Stored items from a collection:
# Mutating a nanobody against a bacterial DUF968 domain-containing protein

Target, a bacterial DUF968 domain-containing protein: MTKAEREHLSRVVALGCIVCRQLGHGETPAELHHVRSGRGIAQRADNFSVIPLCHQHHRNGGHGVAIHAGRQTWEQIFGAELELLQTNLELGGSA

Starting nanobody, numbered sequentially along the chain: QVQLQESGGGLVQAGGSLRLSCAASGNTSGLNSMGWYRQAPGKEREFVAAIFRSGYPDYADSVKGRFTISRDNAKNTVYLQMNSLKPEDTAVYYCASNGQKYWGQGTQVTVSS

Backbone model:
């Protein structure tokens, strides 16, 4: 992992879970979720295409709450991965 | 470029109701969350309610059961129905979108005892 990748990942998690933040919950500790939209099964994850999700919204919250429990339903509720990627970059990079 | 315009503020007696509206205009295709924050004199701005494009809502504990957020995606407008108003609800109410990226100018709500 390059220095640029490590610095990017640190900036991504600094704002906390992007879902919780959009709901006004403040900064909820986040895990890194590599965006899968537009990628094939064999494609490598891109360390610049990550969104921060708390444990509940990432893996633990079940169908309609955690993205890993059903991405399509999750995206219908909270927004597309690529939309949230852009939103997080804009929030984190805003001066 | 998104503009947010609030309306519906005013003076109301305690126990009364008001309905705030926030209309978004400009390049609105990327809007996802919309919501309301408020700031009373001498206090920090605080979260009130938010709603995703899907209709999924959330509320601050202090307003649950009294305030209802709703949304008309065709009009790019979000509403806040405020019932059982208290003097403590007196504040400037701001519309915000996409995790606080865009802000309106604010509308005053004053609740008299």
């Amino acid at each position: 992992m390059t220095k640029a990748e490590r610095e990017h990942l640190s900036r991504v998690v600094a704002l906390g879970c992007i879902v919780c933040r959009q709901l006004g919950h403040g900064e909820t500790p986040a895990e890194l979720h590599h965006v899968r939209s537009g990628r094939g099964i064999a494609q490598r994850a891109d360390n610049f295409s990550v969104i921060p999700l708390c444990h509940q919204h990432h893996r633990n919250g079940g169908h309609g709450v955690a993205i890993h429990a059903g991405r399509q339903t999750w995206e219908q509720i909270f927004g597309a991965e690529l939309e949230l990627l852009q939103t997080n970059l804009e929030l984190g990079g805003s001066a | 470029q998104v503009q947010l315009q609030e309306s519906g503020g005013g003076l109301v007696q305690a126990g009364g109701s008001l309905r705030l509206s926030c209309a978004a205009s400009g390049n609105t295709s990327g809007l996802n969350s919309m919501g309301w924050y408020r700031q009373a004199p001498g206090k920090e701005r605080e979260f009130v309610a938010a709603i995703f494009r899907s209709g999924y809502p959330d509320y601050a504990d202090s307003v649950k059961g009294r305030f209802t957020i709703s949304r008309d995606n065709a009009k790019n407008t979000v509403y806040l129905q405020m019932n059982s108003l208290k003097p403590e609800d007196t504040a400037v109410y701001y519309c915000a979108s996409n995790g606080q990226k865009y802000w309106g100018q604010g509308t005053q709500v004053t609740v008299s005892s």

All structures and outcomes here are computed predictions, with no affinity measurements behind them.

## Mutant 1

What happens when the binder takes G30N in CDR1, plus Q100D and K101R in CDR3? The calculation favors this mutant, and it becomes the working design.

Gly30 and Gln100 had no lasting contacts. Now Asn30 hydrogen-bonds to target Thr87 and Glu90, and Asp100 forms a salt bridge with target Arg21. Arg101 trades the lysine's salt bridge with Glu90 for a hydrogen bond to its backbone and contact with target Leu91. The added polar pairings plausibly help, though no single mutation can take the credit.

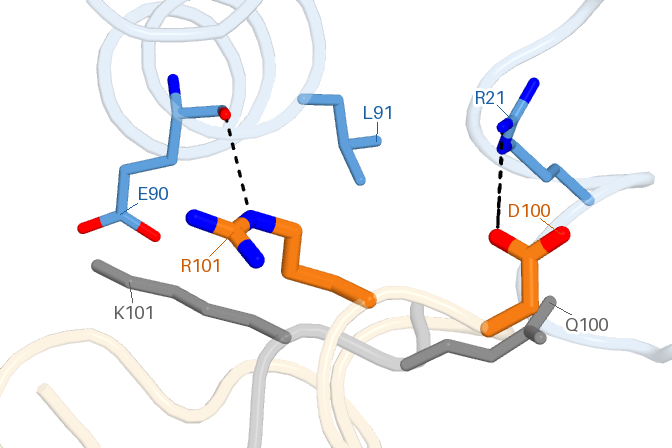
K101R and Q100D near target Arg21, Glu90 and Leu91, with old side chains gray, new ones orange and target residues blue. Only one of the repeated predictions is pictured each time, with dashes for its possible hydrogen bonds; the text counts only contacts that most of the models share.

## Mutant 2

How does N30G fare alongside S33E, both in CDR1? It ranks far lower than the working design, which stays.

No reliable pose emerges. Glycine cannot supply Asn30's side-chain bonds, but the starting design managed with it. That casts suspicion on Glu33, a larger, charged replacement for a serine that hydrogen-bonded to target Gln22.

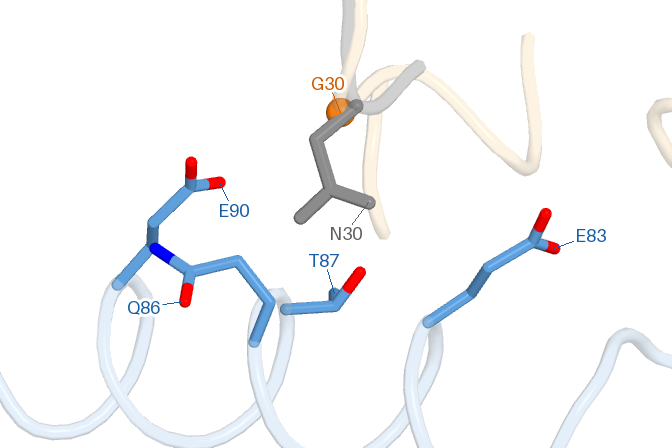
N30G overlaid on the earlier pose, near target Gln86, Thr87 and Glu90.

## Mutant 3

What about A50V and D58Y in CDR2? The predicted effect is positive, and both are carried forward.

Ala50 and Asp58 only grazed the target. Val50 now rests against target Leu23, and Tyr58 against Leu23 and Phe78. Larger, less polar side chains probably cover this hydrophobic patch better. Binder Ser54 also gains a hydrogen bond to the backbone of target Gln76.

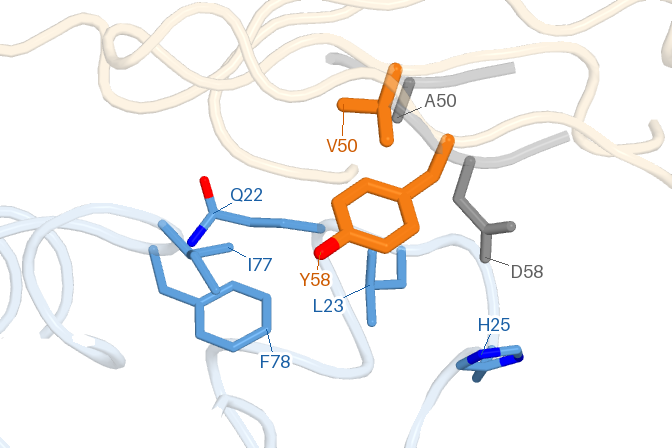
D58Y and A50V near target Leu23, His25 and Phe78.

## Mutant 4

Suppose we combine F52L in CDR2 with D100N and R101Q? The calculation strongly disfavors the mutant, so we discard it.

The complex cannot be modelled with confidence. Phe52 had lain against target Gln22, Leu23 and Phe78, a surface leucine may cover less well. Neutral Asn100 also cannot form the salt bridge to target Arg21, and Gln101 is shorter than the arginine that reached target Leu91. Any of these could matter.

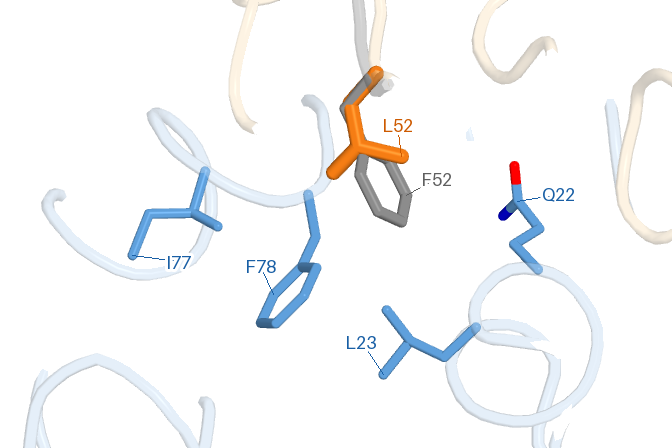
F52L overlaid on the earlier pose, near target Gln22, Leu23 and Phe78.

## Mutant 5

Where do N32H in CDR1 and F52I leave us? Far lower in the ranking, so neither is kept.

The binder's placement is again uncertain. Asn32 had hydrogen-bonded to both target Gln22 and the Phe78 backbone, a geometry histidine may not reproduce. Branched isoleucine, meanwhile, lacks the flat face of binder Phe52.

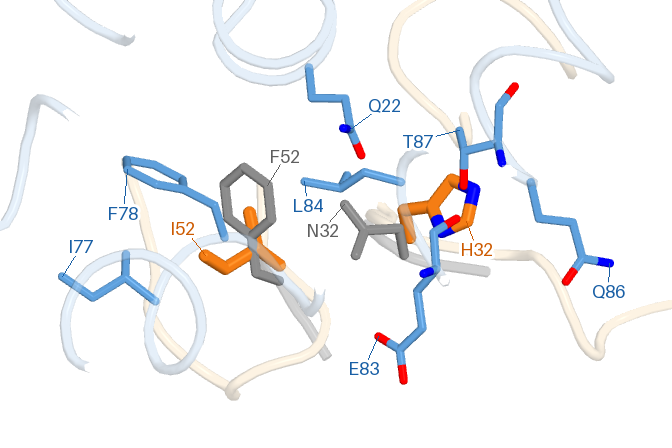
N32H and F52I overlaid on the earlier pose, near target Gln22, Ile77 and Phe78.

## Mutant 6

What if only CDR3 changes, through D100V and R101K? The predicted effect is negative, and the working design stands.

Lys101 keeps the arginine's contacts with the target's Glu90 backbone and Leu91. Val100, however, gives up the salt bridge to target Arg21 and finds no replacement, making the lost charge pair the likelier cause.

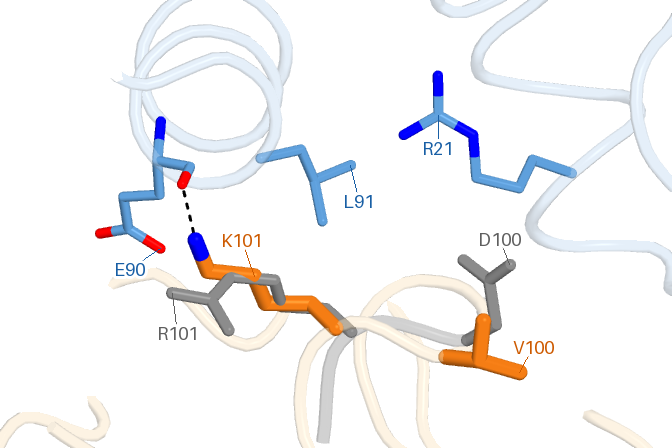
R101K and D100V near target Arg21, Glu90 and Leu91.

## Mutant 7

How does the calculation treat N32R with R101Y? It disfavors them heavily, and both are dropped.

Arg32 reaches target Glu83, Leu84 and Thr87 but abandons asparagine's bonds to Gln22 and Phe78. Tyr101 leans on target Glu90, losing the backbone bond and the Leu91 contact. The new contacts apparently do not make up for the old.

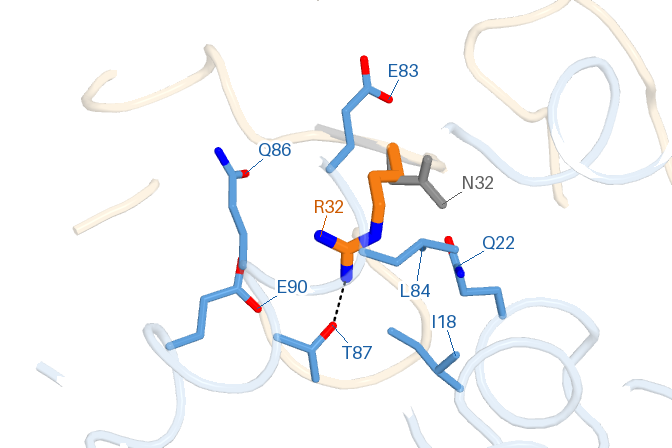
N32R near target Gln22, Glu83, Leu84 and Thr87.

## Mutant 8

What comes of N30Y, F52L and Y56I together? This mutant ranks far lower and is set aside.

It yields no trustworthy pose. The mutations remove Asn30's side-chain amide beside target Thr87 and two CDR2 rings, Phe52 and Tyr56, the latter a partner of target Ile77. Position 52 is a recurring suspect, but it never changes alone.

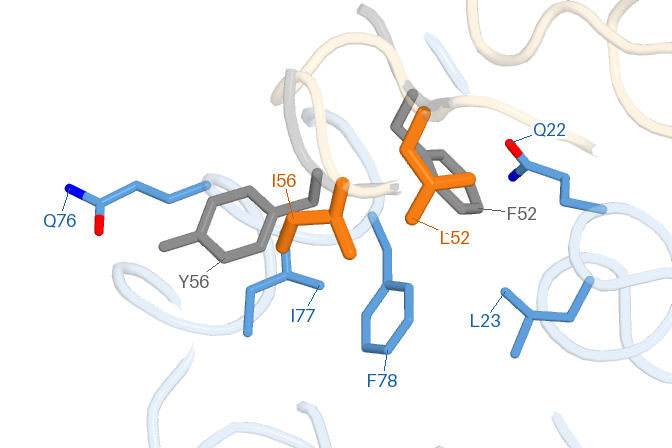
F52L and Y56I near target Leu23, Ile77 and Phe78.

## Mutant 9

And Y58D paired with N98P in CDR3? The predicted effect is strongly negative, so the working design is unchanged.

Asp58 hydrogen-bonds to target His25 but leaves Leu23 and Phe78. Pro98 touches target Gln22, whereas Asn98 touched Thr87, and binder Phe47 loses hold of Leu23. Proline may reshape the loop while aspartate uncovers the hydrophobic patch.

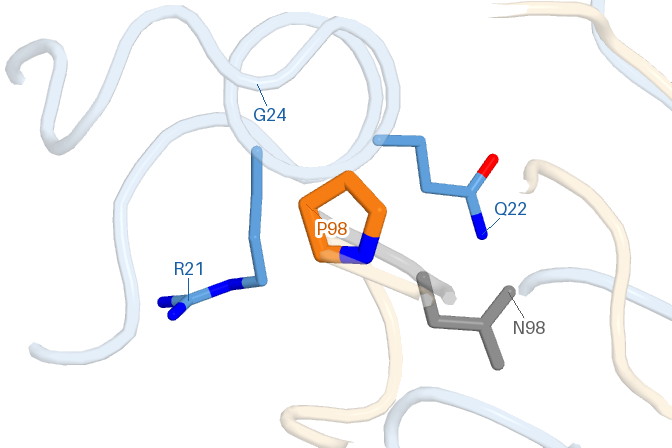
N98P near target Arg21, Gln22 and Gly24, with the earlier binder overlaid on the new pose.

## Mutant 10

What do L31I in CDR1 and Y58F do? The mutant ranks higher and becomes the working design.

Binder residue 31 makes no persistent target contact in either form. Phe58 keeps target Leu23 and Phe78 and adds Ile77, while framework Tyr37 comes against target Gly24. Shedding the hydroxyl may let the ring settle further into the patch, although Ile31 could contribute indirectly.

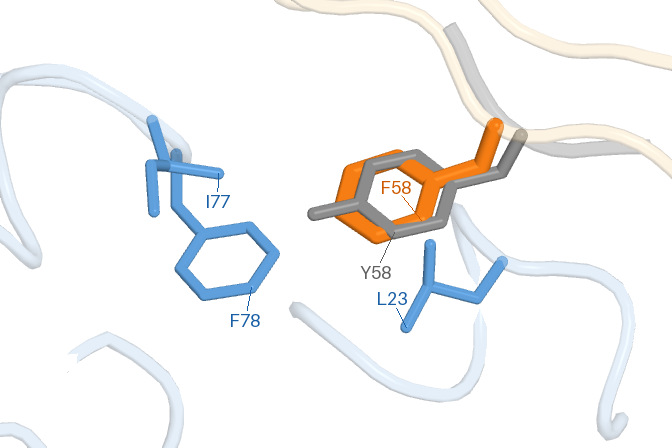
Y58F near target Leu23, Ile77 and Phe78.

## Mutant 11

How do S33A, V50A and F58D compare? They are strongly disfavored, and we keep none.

| ACTIVITY |
Out of the records above, please copy exactly the lines from the line with "Where do N32H" up to and including the line with "Asp58 hydrogen-bonds to", minus the pictures.

| EXERCISE RESPONSE |
Where do N32H in CDR1 and F52I leave us? Far lower in the ranking, so neither is kept.

The binder's placement is again uncertain. Asn32 had hydrogen-bonded to both target Gln22 and the Phe78 backbone, a geometry histidine may not reproduce. Branched isoleucine, meanwhile, lacks the flat face of binder Phe52.

N32H and F52I overlaid on the earlier pose, near target Gln22, Ile77 and Phe78.

## Mutant 6

What if only CDR3 changes, through D100V and R101K? The predicted effect is negative, and the working design stands.

Lys101 keeps the arginine's contacts with the target's Glu90 backbone and Leu91. Val100, however, gives up the salt bridge to target Arg21 and finds no replacement, making the lost charge pair the likelier cause.

R101K and D100V near target Arg21, Glu90 and Leu91.

## Mutant 7

How does the calculation treat N32R with R101Y? It disfavors them heavily, and both are dropped.

Arg32 reaches target Glu83, Leu84 and Thr87 but abandons asparagine's bonds to Gln22 and Phe78. Tyr101 leans on target Glu90, losing the backbone bond and the Leu91 contact. The new contacts apparently do not make up for the old.

N32R near target Gln22, Glu83, Leu84 and Thr87.

## Mutant 8

What comes of N30Y, F52L and Y56I together? This mutant ranks far lower and is set aside.

It yields no trustworthy pose. The mutations remove Asn30's side-chain amide beside target Thr87 and two CDR2 rings, Phe52 and Tyr56, the latter a partner of target Ile77. Position 52 is a recurring suspect, but it never changes alone.

F52L and Y56I near target Leu23, Ile77 and Phe78.

## Mutant 9

And Y58D paired with N98P in CDR3? The predicted effect is strongly negative, so the working design is unchanged.

Asp58 hydrogen-bonds to target His25 but leaves Leu23 and Phe78. Pro98 touches target Gln22, whereas Asn98 touched Thr87, and binder Phe47 loses hold of Leu23. Proline may reshape the loop while aspartate uncovers the hydrophobic patch.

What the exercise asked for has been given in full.